反対に、予定が落ち着いたら元の三分類へ戻します。常に情報を最大量に保つのではなく、忙しい週だけ確認の頻度を変える考え方です。見通しを立てる作業が長くなってきたら、カレンダーに書く量が多すぎる合図かもしれません。
家族の全員が入力しない場合も続けられる
家族全員が同じ方法で入力できるとは限りません。子どもは口頭で伝える、大人の一人が紙で見る、もう一人がスマホで変更を受け取る、と役割が違っても問題ありません。共有の目的は入力をそろえることではなく、必要な予定を同じ場所で確認できることです。

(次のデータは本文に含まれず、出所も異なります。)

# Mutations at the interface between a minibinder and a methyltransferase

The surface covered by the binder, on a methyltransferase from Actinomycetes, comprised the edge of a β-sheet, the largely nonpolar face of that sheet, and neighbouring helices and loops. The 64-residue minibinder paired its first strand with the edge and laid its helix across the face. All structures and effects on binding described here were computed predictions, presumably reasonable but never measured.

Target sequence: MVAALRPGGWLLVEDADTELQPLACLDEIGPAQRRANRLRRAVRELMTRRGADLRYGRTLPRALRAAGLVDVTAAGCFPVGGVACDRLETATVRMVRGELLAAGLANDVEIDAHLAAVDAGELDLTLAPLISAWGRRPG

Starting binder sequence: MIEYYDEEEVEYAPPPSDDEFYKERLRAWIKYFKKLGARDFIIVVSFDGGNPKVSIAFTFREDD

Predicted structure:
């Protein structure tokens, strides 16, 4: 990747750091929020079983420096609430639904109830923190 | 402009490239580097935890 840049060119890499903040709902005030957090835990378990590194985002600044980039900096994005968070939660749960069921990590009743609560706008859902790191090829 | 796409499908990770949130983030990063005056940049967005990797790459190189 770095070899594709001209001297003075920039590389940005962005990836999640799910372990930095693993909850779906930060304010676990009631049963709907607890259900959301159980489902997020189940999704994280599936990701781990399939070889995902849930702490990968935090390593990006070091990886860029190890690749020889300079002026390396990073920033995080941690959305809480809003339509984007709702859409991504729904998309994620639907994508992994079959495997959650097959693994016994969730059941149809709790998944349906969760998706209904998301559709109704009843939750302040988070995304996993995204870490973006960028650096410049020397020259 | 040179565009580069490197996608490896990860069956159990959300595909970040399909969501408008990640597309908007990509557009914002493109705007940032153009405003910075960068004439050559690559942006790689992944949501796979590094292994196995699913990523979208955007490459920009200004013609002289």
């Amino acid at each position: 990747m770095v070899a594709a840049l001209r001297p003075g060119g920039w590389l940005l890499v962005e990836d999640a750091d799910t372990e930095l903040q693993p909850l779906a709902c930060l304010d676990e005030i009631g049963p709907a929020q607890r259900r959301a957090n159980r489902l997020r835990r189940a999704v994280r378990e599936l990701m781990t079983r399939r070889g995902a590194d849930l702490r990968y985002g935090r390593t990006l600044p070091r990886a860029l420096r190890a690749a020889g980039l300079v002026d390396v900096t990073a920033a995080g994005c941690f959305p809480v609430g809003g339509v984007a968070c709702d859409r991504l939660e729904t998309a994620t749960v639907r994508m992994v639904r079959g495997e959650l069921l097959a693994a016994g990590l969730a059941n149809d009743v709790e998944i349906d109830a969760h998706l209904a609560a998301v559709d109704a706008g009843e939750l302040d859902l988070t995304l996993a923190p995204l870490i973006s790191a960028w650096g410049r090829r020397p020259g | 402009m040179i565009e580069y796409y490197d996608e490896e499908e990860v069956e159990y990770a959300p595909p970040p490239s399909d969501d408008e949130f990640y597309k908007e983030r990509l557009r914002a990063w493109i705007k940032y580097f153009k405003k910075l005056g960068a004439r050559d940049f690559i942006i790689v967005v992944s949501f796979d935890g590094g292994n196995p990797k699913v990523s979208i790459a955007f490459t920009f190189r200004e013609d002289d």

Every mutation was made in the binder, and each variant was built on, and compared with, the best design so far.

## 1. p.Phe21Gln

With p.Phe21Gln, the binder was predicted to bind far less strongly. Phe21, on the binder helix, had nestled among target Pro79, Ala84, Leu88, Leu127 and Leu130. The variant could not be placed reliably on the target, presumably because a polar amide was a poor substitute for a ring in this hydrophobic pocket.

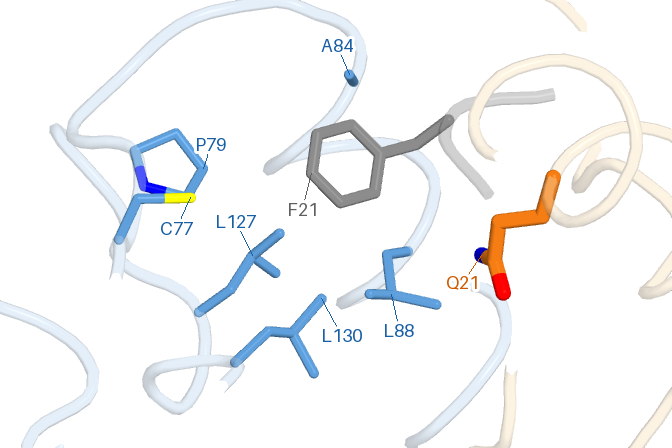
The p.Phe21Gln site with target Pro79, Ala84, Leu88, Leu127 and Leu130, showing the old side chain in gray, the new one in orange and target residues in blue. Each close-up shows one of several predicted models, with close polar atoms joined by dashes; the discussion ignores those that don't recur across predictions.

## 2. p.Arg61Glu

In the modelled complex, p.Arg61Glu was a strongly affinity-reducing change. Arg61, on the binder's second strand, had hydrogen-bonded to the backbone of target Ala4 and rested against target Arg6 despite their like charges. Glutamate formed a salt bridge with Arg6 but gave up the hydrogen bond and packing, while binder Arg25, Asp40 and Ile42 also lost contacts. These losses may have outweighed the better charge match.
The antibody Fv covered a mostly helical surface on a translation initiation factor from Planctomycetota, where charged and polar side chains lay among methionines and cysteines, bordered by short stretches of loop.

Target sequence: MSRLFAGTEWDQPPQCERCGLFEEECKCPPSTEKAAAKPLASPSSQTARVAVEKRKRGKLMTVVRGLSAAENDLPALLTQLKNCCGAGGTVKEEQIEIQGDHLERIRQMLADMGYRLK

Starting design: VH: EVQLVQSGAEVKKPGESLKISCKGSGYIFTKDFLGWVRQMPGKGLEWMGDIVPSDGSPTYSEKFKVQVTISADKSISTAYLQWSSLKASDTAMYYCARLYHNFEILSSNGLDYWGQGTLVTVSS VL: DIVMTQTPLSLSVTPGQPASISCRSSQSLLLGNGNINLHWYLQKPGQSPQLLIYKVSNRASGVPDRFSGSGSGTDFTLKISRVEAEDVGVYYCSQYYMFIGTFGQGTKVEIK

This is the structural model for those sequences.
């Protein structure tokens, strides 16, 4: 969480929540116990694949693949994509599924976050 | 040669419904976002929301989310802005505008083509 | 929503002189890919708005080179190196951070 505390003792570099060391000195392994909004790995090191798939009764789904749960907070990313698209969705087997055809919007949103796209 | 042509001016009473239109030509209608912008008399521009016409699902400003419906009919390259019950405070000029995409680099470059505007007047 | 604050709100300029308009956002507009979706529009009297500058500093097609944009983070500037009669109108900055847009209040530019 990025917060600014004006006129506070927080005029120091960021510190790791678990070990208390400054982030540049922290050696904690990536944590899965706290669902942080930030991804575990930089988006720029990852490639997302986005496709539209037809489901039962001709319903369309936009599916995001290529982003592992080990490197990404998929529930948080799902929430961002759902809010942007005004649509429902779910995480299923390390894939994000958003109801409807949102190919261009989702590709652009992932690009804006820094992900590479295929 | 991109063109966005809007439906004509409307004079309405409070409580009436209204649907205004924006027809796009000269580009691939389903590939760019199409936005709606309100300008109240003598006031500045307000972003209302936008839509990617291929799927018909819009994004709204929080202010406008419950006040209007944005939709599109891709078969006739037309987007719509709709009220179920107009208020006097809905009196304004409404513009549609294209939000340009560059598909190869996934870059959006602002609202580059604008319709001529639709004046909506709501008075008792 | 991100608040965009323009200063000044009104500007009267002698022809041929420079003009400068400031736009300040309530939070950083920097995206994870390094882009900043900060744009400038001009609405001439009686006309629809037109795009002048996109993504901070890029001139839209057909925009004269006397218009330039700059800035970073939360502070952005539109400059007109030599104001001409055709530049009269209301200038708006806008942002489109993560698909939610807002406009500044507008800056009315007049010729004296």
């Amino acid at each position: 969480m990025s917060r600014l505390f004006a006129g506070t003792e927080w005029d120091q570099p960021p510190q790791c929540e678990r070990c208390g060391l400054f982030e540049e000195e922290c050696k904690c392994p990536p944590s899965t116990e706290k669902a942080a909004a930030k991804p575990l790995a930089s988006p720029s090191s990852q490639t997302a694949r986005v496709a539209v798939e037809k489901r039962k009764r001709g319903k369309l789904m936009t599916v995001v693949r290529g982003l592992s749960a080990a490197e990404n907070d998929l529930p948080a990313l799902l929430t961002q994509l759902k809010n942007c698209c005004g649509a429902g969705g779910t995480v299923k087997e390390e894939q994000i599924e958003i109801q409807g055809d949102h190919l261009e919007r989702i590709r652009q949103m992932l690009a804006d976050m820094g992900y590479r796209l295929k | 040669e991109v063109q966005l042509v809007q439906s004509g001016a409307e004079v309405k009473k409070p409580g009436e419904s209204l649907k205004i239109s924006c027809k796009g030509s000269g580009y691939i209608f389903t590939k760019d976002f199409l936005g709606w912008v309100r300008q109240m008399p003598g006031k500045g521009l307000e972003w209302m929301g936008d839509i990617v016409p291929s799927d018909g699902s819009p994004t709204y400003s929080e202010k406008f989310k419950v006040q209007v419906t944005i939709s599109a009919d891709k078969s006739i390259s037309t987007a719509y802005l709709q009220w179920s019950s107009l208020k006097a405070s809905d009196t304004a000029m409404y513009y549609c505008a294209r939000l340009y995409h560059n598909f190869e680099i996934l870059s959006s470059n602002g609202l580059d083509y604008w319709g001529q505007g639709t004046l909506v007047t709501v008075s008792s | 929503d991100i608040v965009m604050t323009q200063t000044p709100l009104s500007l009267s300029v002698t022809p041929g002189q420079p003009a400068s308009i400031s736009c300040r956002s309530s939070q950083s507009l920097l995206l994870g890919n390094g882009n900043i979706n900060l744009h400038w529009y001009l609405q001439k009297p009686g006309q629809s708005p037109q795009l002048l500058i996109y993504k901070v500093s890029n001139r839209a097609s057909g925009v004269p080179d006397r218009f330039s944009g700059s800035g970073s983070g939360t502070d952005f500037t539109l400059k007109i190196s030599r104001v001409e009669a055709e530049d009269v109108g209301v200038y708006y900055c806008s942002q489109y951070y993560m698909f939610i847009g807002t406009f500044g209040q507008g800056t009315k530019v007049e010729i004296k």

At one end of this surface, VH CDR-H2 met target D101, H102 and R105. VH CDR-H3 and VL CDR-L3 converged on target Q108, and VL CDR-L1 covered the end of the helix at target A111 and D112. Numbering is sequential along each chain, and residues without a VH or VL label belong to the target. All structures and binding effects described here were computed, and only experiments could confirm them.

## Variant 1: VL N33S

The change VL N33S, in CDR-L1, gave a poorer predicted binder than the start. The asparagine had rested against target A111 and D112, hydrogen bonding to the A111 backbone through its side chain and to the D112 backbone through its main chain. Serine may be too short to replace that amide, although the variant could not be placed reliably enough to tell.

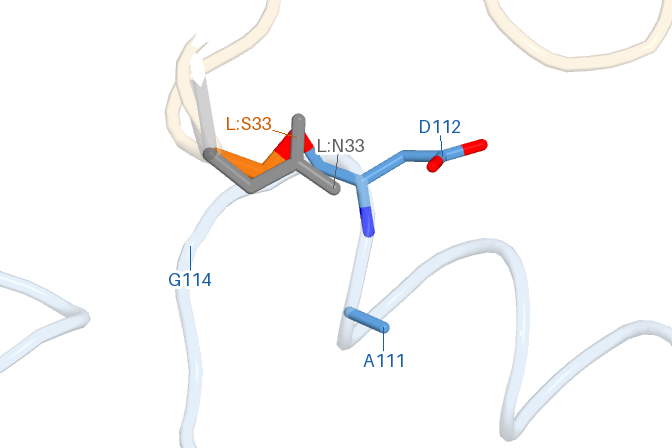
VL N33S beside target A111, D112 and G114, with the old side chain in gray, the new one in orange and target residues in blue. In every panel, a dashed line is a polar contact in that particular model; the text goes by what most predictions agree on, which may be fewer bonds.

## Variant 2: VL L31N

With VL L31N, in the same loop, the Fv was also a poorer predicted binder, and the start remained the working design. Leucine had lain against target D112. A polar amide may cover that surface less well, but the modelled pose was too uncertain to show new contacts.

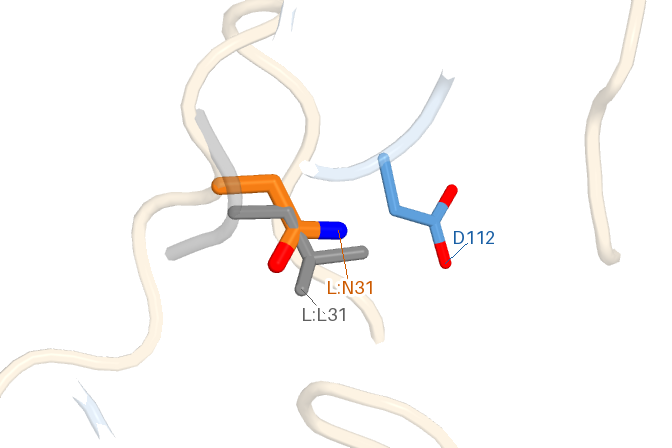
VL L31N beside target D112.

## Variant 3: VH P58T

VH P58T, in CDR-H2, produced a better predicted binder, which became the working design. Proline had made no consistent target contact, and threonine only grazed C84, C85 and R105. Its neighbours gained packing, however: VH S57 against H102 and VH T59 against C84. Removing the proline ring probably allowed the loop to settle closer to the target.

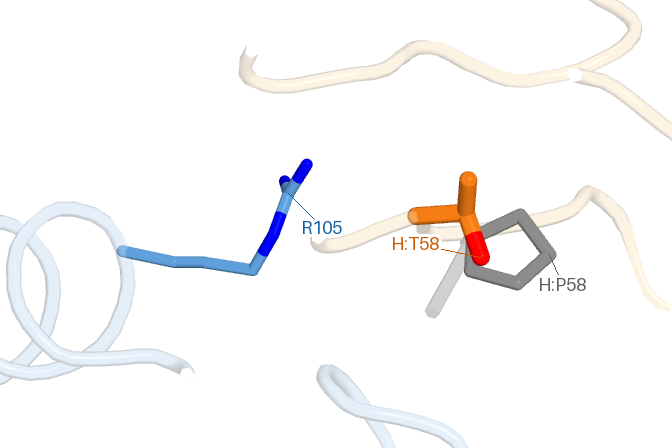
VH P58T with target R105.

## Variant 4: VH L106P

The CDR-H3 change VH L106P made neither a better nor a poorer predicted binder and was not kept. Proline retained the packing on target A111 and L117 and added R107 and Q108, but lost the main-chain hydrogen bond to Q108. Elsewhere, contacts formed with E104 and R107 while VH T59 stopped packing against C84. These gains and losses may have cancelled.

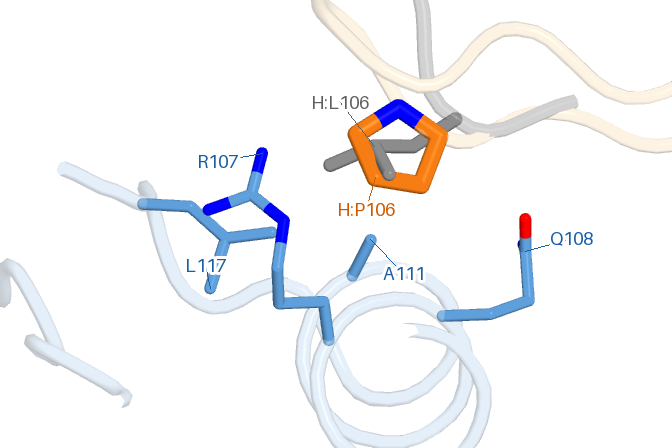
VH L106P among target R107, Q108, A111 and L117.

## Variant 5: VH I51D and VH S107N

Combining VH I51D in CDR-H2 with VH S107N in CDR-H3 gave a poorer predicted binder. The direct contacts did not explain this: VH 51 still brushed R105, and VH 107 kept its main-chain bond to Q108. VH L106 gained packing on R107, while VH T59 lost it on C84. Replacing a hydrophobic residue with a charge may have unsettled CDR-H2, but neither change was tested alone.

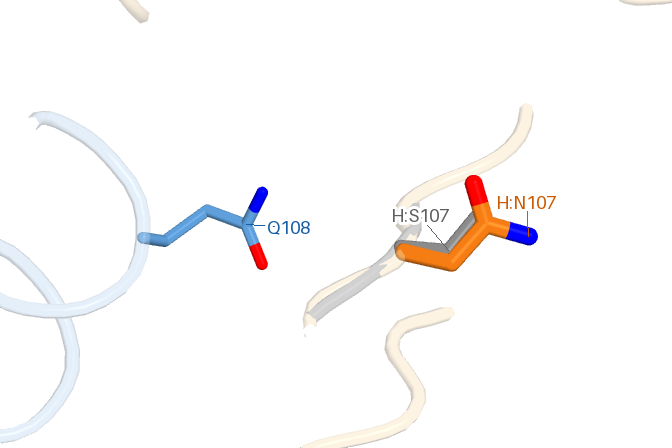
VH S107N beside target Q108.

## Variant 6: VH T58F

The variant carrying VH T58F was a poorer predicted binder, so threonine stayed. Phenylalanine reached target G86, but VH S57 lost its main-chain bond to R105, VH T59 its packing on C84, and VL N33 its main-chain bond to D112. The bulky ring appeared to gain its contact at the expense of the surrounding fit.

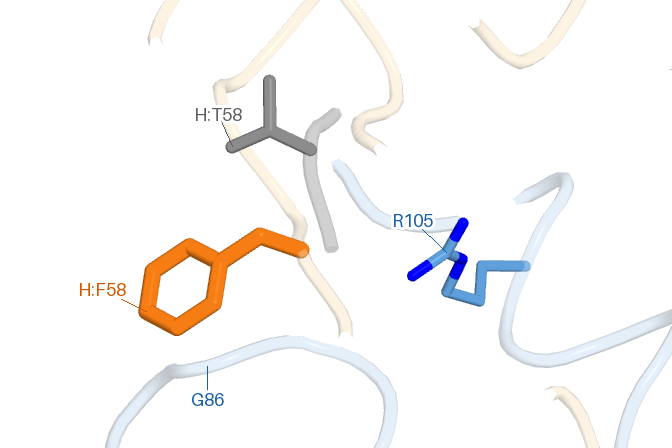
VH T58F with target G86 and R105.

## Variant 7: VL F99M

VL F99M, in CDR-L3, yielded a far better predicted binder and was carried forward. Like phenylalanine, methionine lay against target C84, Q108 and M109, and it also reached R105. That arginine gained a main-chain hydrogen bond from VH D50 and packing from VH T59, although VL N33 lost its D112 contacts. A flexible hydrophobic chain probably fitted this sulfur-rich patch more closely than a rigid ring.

最初は、入力担当を一人に寄せても構いません。その代わり、他の人が変更を伝えやすいタイミングや言い方を決めます。「予定が変わったらその場で言う」「夕食後に明日の予定だけ確認する」といった短い約束なら、生活の中に置きやすくなります。
まとめ:共有カレンダーは情報を増やす道具ではない
共有カレンダーの目的は、予定を細かく管理することではなく、家族が次に準備することを迷わない状態をつくることです。正本を一つにし、入れる情報を絞り、短い確認時間を決める。この三つから始めれば、紙でもスマホでも家庭に合う形を見つけやすくなります。